**REQUIRED WORK:**
For the material below, reproduce exactly each line from the one that has "L83→I with target I45, M90 and A92." through the one that has "L37→M beside target Y48.", and no others; pictures stay out.

···

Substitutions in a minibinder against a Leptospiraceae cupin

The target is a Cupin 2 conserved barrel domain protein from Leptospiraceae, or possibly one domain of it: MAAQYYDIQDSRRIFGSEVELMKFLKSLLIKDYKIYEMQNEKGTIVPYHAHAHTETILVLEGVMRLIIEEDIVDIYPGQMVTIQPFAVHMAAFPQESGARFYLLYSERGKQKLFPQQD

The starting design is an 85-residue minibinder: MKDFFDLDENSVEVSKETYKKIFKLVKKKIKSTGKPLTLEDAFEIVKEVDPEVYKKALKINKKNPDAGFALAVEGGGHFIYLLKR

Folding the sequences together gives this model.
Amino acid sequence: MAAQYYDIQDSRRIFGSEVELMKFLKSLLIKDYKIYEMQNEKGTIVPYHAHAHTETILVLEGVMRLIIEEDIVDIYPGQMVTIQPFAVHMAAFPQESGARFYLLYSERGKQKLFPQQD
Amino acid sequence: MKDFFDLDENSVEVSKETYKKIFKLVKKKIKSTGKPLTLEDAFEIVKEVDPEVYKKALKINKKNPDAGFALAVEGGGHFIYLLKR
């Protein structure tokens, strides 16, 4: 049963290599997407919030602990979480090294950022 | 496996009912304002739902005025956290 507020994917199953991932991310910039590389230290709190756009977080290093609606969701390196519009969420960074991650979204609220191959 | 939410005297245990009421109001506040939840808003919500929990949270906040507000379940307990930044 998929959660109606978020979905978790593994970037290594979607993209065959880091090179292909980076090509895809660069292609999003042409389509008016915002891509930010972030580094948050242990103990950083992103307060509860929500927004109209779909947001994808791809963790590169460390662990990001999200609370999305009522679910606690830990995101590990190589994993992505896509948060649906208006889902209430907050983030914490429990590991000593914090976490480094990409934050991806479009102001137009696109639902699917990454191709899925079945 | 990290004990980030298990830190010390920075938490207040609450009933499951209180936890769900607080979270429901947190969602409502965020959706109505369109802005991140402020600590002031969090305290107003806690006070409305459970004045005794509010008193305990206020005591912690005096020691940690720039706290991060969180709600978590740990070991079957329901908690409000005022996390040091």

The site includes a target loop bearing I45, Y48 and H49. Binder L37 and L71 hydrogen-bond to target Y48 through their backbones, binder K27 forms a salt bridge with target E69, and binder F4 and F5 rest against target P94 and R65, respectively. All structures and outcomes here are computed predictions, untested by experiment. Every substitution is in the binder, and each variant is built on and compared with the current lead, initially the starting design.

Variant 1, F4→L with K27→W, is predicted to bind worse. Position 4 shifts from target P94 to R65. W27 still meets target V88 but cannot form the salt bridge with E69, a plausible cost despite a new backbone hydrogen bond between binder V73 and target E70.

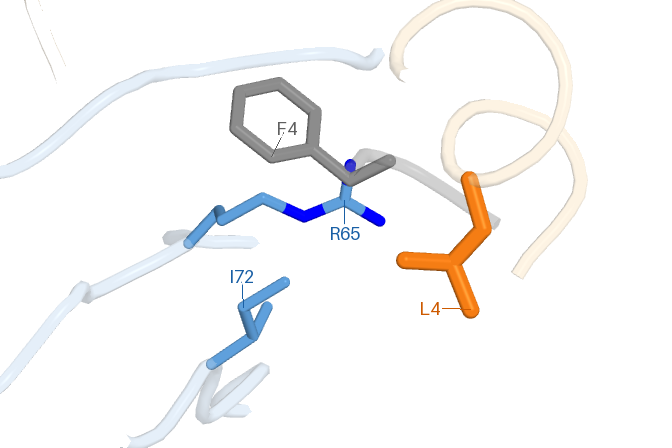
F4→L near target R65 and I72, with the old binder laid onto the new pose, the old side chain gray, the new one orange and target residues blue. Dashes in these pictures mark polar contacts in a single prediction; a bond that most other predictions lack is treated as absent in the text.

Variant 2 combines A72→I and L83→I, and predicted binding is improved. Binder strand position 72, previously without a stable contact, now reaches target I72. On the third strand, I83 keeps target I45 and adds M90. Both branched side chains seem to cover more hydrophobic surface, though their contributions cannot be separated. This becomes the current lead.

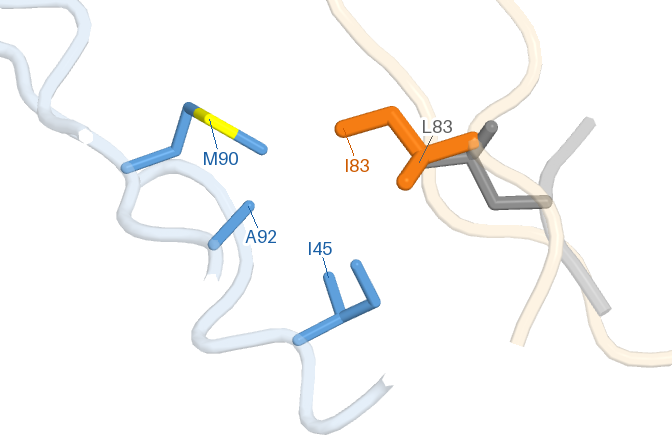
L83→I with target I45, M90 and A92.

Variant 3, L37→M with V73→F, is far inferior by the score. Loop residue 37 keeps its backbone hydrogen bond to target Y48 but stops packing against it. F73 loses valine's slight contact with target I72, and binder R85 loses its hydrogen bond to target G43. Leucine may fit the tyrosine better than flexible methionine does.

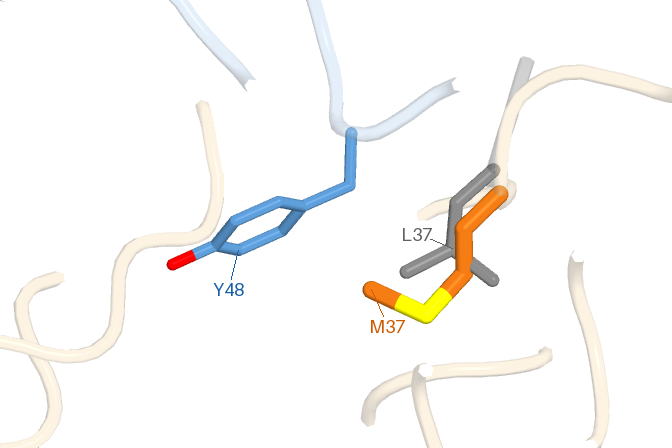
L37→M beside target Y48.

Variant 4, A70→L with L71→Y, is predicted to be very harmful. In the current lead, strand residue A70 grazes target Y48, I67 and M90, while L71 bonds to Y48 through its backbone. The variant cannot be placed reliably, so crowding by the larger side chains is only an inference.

···

**TASK RESULT:**
L83→I with target I45, M90 and A92.

Variant 3, L37→M with V73→F, is far inferior by the score. Loop residue 37 keeps its backbone hydrogen bond to target Y48 but stops packing against it. F73 loses valine's slight contact with target I72, and binder R85 loses its hydrogen bond to target G43. Leucine may fit the tyrosine better than flexible methionine does.

L37→M beside target Y48.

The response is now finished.